To what extent do shortcomings in the public sector’s ability to deliver services get in the way of progress?

That’s a big question. Until recently, government officials and people who influence policy have preferred to think about school access rather than learning because grants expanding access are more politically popular. Since building schools and buying textbooks are easier to do on a large scale, that’s where money has mostly gone. But that’s changing now with the growing emphasis on learning. In the past, some funding for education has been diverted to other purposes. Part of the task now is to ensure that this money actually reaches schools and is used for learning.

We’re approaching this problem from another perspective as well. My colleagues have been working on a project called The Service Delivery Indicators through a grant to the World Bank. Starting in Kenya, the project is developing a set of indices that will help everyone from parents to politicians to policymakers understand the quality of the nation’s services in health and education. In education, researchers are going to measure teacher absenteeism and attendance. They will focus not just on teachers’ presence in the classroom, but also on their actual teaching, on kids’ access to materials, and, of course, on measuring what kids are learning. Benchmarking the quality of services students receive will clarify the improvements needed and make corruption more difficult.

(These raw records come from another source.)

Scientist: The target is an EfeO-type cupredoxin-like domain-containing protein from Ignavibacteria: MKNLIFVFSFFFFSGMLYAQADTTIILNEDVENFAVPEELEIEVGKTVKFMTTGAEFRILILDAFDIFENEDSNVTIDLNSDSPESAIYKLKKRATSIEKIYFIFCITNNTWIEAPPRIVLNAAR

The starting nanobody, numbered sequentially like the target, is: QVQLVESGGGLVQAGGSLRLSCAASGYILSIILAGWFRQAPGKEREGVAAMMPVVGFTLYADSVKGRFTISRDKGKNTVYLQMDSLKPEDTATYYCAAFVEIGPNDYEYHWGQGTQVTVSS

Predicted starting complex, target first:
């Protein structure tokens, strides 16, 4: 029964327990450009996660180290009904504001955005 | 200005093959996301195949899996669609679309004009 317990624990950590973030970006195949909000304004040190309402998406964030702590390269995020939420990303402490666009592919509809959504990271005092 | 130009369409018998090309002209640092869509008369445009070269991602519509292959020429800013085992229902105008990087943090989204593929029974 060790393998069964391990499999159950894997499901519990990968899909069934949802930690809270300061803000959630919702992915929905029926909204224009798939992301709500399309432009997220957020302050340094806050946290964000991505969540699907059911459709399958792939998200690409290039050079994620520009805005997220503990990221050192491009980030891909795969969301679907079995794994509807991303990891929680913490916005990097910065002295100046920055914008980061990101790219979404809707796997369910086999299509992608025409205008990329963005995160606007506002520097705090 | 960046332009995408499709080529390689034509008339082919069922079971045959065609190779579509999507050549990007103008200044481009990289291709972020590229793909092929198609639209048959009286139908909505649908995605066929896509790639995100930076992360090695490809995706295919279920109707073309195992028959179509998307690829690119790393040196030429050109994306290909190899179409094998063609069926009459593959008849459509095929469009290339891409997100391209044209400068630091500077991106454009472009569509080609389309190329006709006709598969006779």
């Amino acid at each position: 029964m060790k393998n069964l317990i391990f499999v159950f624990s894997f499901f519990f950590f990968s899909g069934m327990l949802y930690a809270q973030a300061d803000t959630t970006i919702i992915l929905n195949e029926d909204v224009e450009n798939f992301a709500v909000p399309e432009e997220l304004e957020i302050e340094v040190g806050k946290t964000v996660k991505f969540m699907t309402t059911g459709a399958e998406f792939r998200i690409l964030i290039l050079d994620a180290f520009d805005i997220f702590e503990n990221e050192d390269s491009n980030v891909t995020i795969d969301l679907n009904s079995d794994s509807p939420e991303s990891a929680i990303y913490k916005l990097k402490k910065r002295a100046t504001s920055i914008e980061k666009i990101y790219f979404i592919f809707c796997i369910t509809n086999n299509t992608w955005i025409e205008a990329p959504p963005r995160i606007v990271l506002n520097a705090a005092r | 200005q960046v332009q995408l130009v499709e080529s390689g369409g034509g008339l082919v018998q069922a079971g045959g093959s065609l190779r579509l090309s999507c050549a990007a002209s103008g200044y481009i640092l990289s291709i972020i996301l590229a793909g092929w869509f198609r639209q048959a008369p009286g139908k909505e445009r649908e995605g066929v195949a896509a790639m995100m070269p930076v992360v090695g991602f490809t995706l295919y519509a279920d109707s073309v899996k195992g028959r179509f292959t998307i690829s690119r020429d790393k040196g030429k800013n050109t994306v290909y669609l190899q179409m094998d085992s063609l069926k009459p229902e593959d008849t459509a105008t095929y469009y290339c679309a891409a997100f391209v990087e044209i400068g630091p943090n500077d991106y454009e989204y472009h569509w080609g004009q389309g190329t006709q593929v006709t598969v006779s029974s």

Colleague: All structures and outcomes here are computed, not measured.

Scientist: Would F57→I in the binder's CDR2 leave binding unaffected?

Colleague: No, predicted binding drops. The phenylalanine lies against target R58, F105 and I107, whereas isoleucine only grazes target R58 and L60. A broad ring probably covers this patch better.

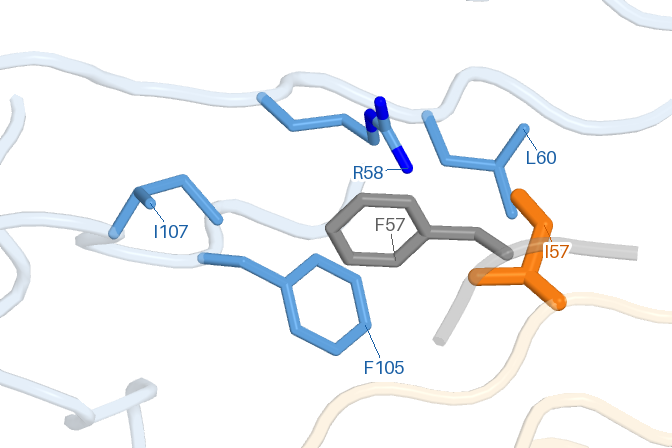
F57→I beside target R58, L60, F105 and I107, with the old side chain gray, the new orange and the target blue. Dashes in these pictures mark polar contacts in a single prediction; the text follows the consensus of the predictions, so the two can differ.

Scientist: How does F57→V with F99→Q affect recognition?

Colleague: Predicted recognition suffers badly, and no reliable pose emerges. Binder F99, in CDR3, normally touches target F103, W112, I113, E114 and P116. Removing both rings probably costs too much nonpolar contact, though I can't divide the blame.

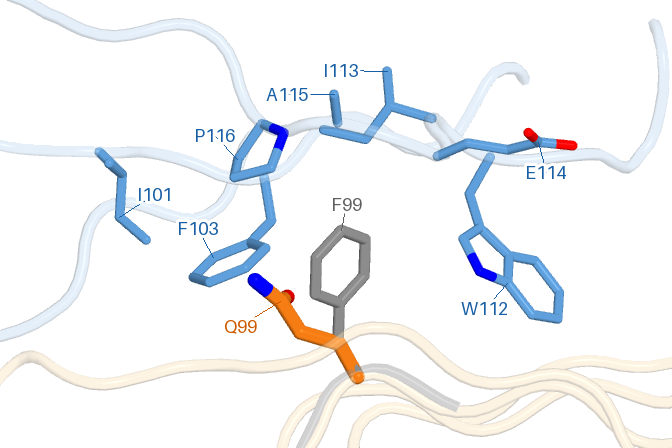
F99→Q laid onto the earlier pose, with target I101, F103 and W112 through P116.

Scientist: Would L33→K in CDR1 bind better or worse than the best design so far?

Is this movement expanding to places where the Foundation doesn’t work?

It is spreading.

The foundations and donors who have joined us in this work in recent years are expanding it beyond the relatively few countries in which we operate. They’re moving across sub-Saharan Africa, across south Asia, and across central Asia. The Global Partnership for Education now has more than forty countries eligible for its work and has established a goal for learning as well as for access. The Global Partnership alone has committed about $2 billion for this purpose, and other agencies are putting in their own funds. This is an amazing story of how a relatively small initiative has expanded dramatically.

What are your hopes for the new United Nations Millennium Development Goals?

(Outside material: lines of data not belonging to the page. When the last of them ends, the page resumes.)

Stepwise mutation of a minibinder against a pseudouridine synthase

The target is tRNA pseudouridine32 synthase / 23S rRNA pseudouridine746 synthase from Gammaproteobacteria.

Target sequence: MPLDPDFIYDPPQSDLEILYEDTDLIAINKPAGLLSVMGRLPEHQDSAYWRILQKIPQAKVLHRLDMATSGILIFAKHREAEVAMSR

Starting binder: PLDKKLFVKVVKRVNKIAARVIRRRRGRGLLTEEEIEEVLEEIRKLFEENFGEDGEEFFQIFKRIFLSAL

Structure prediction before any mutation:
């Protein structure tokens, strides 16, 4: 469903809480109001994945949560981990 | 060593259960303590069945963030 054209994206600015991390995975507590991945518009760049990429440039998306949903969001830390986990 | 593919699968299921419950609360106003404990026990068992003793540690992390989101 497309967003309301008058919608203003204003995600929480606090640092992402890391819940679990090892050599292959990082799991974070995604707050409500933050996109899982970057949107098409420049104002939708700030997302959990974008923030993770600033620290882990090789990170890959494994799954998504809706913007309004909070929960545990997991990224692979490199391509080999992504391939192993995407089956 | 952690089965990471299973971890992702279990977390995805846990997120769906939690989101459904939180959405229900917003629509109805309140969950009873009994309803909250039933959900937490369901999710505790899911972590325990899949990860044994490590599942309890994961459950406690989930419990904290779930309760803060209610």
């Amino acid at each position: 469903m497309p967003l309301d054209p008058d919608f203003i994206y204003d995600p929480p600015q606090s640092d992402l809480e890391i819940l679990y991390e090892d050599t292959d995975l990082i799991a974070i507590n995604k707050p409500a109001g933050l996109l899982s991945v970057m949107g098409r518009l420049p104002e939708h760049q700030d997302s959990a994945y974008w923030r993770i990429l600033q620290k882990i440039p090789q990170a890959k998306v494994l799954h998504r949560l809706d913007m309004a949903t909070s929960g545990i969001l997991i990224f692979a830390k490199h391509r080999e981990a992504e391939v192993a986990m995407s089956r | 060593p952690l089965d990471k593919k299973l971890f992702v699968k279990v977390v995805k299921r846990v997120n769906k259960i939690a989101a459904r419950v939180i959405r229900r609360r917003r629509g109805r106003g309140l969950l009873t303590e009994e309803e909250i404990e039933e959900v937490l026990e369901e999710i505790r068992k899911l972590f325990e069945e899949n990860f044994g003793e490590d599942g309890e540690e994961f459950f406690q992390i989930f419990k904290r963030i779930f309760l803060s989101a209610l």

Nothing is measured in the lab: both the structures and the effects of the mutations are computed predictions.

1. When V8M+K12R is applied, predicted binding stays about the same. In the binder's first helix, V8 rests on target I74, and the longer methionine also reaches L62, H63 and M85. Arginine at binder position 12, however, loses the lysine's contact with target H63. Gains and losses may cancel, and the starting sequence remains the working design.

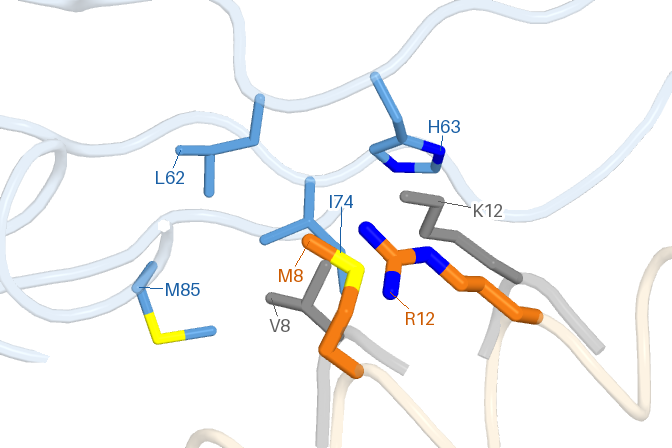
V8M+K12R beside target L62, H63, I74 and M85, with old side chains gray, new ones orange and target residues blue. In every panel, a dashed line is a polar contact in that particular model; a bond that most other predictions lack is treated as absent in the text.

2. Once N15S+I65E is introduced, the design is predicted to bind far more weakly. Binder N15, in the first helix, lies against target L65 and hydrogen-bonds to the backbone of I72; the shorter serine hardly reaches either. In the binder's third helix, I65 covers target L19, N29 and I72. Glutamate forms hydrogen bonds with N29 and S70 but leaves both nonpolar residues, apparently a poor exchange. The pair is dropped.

Currently, there are goals within the education field and some outside it. Within the field are goals called Education for All, set to expire in 2015. They provided a good framework, but were fuzzy about the centrality of learning. We’d like to see the new learning goals set specific targets for early childhood, primary, and post-primary education.

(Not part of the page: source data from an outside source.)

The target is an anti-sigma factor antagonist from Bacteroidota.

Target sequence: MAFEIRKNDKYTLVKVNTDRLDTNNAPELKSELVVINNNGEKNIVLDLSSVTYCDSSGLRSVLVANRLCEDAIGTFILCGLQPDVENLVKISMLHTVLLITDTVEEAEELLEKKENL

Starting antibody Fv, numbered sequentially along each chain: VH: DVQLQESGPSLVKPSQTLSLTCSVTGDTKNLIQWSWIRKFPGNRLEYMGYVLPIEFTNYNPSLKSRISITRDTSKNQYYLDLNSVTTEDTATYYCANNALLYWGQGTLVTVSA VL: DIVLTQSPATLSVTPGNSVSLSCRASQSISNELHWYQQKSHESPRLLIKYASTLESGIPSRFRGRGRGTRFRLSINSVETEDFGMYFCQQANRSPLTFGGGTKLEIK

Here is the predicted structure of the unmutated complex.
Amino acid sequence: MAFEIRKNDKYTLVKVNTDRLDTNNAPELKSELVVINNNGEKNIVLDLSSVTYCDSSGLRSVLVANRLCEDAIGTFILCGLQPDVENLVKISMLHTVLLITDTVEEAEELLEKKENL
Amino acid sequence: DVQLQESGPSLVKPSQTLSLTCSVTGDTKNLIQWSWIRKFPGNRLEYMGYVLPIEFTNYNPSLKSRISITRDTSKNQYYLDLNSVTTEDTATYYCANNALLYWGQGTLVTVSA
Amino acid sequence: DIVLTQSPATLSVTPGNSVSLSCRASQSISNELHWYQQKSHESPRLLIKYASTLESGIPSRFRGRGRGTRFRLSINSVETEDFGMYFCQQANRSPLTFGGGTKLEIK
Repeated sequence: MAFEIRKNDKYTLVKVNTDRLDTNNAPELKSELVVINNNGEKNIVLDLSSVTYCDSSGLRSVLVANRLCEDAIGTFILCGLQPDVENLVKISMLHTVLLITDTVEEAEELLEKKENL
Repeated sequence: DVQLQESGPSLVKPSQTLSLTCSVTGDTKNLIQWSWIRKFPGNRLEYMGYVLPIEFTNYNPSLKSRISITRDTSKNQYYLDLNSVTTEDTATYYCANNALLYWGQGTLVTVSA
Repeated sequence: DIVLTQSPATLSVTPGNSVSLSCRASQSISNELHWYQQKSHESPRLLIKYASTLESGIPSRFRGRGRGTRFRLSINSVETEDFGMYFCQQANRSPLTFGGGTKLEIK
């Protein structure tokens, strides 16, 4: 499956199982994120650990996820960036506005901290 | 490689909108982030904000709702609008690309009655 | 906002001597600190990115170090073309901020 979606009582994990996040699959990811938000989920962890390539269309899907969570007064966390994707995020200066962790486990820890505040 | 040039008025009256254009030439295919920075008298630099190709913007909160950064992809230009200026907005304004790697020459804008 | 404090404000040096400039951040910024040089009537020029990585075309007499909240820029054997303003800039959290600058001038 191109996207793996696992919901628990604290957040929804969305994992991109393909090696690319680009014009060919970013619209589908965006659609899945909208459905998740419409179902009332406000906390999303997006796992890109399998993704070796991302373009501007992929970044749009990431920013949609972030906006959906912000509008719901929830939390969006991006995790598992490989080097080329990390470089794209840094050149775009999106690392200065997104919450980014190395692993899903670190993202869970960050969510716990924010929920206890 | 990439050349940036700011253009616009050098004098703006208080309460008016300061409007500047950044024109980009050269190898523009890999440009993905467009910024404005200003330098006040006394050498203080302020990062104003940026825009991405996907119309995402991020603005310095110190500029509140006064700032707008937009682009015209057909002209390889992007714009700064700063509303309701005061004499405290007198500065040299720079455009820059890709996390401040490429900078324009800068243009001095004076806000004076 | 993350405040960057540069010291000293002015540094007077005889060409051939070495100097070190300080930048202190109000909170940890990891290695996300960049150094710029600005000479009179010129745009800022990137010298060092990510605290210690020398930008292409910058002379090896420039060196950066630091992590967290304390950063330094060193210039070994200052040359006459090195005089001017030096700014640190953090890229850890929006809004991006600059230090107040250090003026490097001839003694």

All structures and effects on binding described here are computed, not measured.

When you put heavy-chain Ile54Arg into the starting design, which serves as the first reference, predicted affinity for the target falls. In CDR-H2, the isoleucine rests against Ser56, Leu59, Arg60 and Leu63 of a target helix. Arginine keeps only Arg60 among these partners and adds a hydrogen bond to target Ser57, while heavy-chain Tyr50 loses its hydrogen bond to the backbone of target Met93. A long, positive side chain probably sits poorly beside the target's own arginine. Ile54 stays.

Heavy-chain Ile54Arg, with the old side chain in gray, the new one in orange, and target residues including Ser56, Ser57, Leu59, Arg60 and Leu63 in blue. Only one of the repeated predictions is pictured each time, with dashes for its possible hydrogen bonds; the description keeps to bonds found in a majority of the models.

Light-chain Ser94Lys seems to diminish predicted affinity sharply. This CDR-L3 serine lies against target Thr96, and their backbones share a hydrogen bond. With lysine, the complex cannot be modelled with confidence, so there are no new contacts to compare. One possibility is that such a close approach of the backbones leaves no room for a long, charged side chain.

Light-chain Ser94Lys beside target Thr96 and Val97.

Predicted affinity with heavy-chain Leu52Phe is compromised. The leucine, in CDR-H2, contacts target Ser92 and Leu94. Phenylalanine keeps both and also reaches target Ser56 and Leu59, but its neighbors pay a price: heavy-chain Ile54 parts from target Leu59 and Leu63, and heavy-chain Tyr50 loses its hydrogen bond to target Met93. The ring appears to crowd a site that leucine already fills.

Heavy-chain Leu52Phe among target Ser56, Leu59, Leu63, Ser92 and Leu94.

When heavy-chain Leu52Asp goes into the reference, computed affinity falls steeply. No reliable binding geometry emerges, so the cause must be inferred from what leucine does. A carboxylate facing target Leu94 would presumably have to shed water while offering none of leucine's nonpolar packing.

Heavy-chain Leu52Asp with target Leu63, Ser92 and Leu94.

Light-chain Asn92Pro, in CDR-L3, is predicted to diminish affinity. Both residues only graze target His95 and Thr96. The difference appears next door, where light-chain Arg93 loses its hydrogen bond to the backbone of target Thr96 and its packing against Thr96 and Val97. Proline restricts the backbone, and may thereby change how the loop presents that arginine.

For the broader international development goals, which will be agreed to when the Millennium Development Goals expire in 2015, we’d like to ensure that education remains prominent. We’re confident that that our grantees will make progress on this. We’ve given grants to the Brookings Institution and UNESCO, which are leading a learning task force to develop recommendations on how to measure learning to inform new goals.

Last question: what does success look like?  

I’m going to describe a modest definition: going to a lower primary school classroom in rural sub-Saharan Africa, or in one of India’s very populous states, and seeing a majority of the students on the path toward reading. Success in the long term will be when children in any random school you enter are able to write coherent sentences and read a passage, not just recite it from memory. In short, success looks like children who are learning.